## Exercise instructions
From the first line through the line containing "The two are", transcribe the records exactly and include no other lines.

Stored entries

▬▬▬

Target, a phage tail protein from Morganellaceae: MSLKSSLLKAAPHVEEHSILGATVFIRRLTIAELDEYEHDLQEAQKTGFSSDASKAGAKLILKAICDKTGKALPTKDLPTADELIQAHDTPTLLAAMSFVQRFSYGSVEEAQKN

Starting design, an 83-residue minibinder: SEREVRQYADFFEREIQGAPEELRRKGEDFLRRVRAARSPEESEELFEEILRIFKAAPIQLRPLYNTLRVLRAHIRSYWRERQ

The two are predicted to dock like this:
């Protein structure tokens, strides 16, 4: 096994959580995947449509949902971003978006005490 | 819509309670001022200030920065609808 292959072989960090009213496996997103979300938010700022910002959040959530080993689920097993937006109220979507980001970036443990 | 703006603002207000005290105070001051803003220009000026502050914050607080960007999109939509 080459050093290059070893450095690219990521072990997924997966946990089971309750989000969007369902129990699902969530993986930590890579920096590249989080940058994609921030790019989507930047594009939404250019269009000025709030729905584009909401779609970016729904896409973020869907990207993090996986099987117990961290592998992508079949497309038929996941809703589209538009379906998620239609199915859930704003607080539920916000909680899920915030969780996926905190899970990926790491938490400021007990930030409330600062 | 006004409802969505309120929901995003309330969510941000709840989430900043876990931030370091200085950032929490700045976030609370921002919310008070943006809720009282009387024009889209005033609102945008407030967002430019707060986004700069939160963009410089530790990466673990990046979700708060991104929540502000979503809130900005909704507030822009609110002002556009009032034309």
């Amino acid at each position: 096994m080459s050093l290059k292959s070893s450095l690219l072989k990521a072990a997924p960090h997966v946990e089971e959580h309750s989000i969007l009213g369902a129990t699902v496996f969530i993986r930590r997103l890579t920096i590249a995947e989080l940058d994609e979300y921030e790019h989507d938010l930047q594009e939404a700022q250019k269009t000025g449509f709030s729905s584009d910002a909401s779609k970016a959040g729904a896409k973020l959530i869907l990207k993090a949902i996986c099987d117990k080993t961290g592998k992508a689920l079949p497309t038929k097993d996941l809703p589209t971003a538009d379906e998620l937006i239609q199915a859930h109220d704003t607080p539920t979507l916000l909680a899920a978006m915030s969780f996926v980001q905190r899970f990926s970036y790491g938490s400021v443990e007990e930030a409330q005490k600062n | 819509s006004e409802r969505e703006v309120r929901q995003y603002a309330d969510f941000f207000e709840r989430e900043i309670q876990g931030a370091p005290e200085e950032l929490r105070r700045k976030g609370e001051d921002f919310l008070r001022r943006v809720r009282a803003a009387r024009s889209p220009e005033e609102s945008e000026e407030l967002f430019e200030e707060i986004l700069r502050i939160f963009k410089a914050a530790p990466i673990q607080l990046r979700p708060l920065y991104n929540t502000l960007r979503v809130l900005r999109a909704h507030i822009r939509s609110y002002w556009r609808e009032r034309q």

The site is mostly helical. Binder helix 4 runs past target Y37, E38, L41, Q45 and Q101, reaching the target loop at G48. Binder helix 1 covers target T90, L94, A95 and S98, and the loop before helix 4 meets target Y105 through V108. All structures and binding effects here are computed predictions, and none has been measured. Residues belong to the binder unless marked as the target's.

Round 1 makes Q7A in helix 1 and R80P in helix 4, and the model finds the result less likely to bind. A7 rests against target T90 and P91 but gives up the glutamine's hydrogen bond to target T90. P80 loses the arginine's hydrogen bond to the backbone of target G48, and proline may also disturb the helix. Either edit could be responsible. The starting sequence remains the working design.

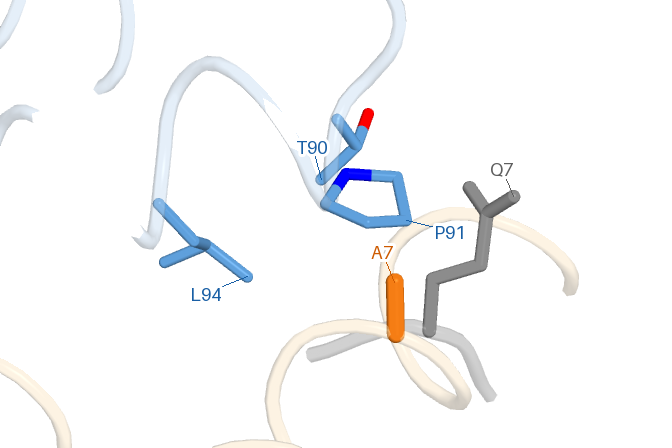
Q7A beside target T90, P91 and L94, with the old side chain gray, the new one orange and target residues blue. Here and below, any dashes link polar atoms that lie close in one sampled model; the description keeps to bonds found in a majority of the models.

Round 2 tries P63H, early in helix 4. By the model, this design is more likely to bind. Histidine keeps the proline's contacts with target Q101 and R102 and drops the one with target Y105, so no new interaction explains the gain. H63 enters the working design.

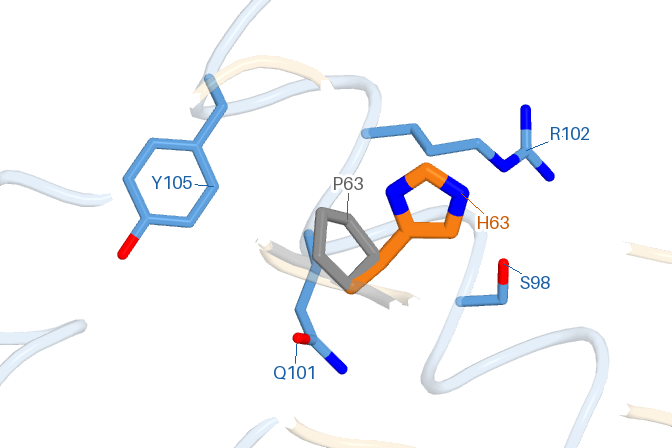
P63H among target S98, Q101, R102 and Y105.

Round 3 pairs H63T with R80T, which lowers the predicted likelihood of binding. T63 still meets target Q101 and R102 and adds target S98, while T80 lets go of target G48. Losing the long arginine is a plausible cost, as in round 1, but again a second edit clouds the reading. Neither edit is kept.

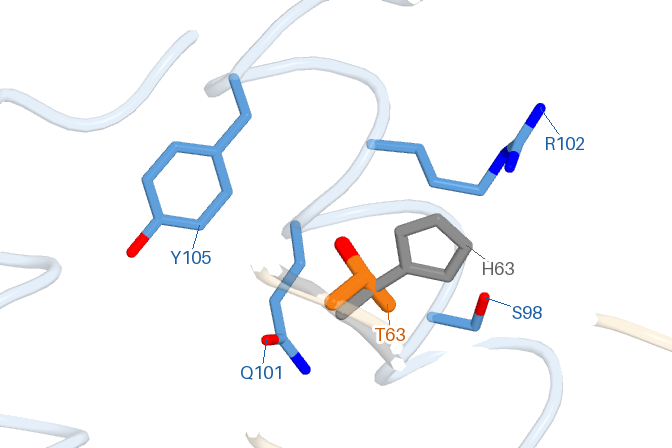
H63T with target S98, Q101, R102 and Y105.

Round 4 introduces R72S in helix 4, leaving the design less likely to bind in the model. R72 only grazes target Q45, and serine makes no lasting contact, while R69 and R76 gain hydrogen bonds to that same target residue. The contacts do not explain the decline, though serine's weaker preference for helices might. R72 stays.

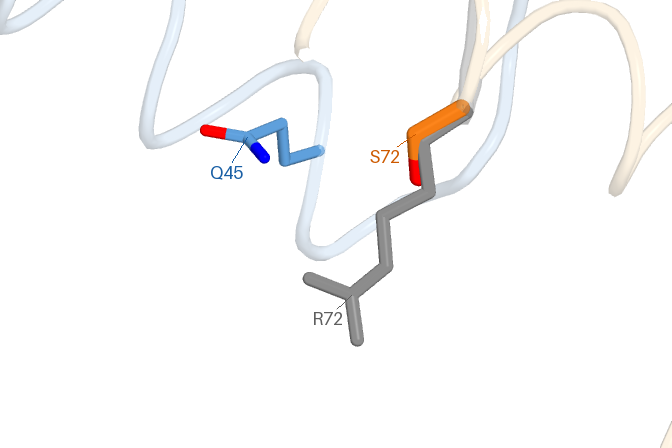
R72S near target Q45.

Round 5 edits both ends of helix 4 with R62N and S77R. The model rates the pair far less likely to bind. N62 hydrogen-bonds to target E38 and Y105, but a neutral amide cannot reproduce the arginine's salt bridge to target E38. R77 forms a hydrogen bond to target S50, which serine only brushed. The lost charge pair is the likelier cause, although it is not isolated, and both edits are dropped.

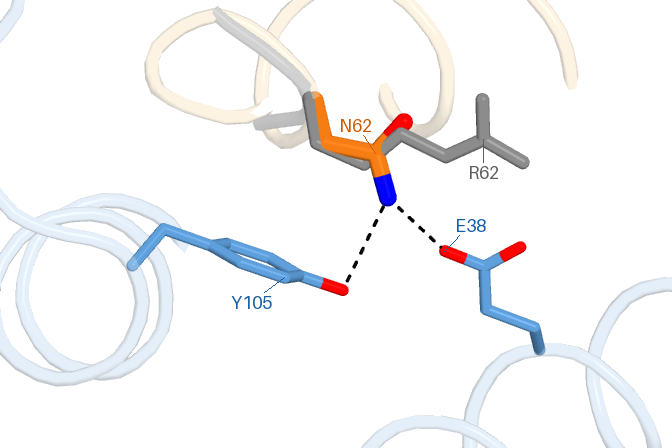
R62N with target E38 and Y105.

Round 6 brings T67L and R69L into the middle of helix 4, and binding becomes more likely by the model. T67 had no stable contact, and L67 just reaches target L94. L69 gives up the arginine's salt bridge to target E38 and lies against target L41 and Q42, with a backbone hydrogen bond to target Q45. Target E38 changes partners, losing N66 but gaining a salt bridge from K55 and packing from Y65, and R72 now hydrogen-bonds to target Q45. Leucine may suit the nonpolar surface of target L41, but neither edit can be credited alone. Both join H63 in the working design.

▬▬▬

## Problem solution
Target, a phage tail protein from Morganellaceae: MSLKSSLLKAAPHVEEHSILGATVFIRRLTIAELDEYEHDLQEAQKTGFSSDASKAGAKLILKAICDKTGKALPTKDLPTADELIQAHDTPTLLAAMSFVQRFSYGSVEEAQKN

Starting design, an 83-residue minibinder: SEREVRQYADFFEREIQGAPEELRRKGEDFLRRVRAARSPEESEELFEEILRIFKAAPIQLRPLYNTLRVLRAHIRSYWRERQ

The two are predicted to dock like this:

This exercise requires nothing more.